Journal of Agricultural and Food Chemistry 60(39): 9882-9889
Although brazilin [7,11b-dihydrobenz(b)indeno[1,2-d]pyran-3,6a,9,10(6H)-tetrol] isolated from Caesalpinia sappan was known to have various biological activities, including anti-inflammation, antibacteria, and antiplatelet aggregation, there is no report yet on its anticancer activity. In the present study, the anticancer mechanism of brazilin was elucidated in human multiple myeloma U266 cells. We found that brazilin significantly inhibited the activity of histone deacetylases (HDACs), transcription factors involved in the regulation of apoptosis and cell cycle arrest in U266 cells. Consistently, brazilin enhanced acetylation of histone H3 at Lys 23, indicating activation of histone acetyltransferase (HAT), and also suppressed the expressions of HDAC1 and HDAC2 at both protein and mRNA levels.
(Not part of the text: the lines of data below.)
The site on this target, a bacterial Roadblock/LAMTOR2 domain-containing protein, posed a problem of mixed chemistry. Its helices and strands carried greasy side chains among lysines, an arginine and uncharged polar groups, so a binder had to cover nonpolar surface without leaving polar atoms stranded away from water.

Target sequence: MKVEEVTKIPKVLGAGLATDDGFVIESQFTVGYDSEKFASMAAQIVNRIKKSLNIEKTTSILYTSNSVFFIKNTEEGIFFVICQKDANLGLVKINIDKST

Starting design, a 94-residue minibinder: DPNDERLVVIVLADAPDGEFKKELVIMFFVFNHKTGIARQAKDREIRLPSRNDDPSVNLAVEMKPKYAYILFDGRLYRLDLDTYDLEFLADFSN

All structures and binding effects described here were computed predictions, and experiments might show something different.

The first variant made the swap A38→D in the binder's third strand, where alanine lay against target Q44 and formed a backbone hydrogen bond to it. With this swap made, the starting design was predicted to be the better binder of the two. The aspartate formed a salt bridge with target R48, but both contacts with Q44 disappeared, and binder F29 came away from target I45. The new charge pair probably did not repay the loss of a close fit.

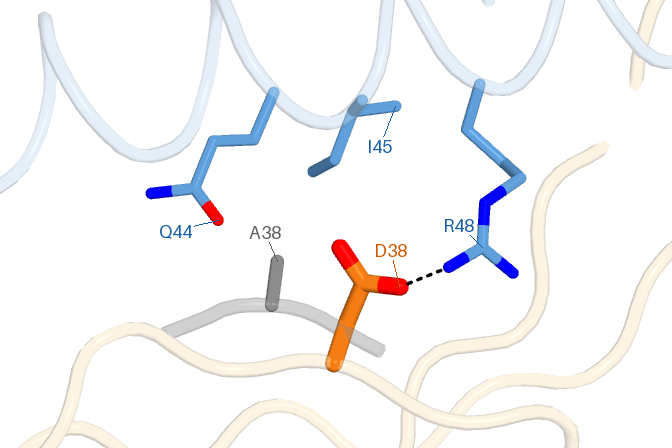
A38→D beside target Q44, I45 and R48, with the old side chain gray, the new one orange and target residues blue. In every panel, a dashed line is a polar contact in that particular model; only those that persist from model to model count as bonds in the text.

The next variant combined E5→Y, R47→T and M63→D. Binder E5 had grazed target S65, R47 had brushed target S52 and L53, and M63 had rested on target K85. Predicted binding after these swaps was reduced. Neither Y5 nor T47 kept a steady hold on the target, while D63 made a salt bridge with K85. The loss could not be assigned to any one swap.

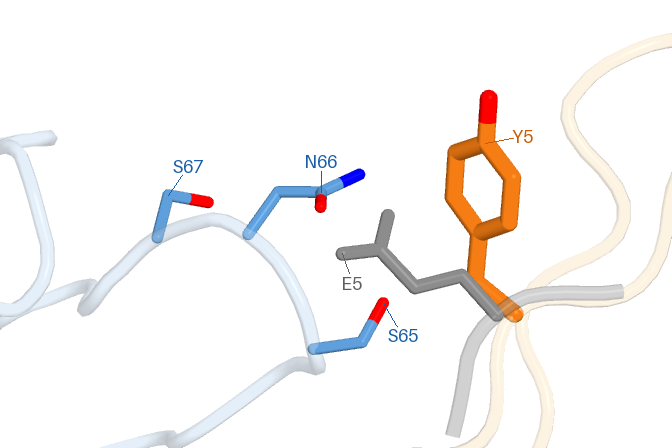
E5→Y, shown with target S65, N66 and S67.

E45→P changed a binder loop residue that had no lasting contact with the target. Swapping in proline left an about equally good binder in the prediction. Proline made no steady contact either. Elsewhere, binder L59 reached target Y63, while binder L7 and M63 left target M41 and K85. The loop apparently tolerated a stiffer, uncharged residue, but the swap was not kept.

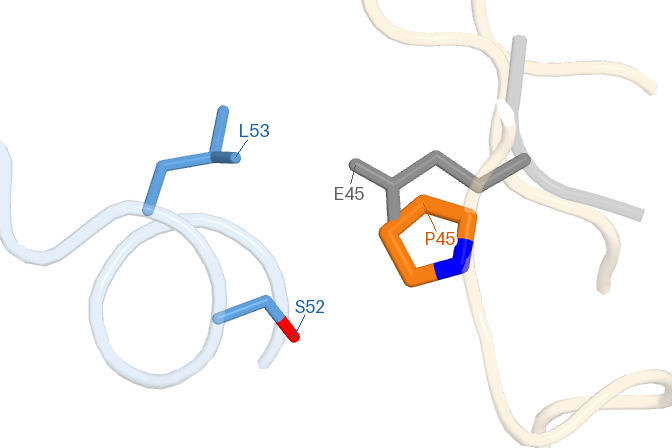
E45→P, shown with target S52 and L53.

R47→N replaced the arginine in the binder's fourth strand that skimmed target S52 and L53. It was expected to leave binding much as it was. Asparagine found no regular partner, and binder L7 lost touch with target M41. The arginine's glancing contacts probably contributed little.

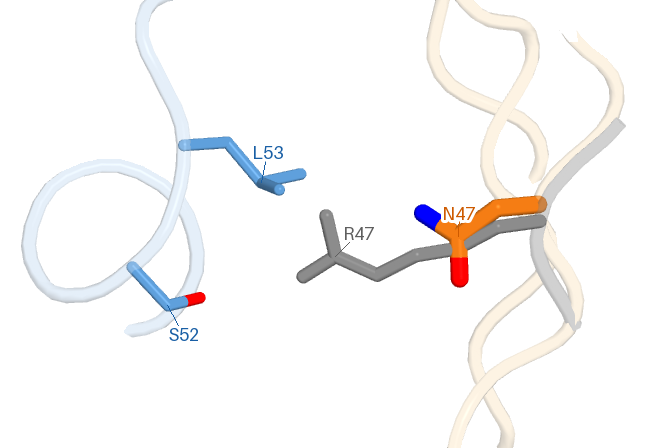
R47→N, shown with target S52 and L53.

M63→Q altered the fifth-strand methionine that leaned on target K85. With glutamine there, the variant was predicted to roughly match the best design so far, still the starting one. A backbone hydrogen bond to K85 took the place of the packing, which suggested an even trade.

Additionally, brazilin significantly increased the number of sub-G1 cell population and terminal deoxynucleotidyl transferase dUTP nick end labeling (TUNEL)-positive cells undergoing apoptosis and also activated caspase-3 and regulated the expression of Bcl-2 family proteins, including Bax, Bcl-x(L), and Bcl-2 in U266 cells, indicating that brazilin induces apoptosis through the mitochondria-dependent pathway. Interestingly, cell cycle analysis revealed that brazilin induced G2/M phase arrest along with apoptosis induction. Consistently, brazilin attenuated the expression of cyclin-dependent kinases (CDKs), such as cyclin D1, cyclin B1, and cyclin E, and also activated p21 and p27 in U266 cells. Furthermore, HAT inhibitor anacardic acid reversed activation of acetyl-histone H3 and cleavage of PARP induced by brazilin, while pan-caspase inhibitor Z-VAD-FMK001 did not affect the expression of HDAC induced by brazilin that brazilin mediates apoptosis via inactivation of HDAC in U266 cells. Notably, brazilin significantly potentiated the cytotoxic effect of standard chemotherapeutic agents, such as bortezomib or doxorubicin, in U266 cells. When our findings are taken together, they suggest that brazilin has potential as a chemotherapeutic agent alone or in combination with an anticancer agent for multiple myeloma treatment.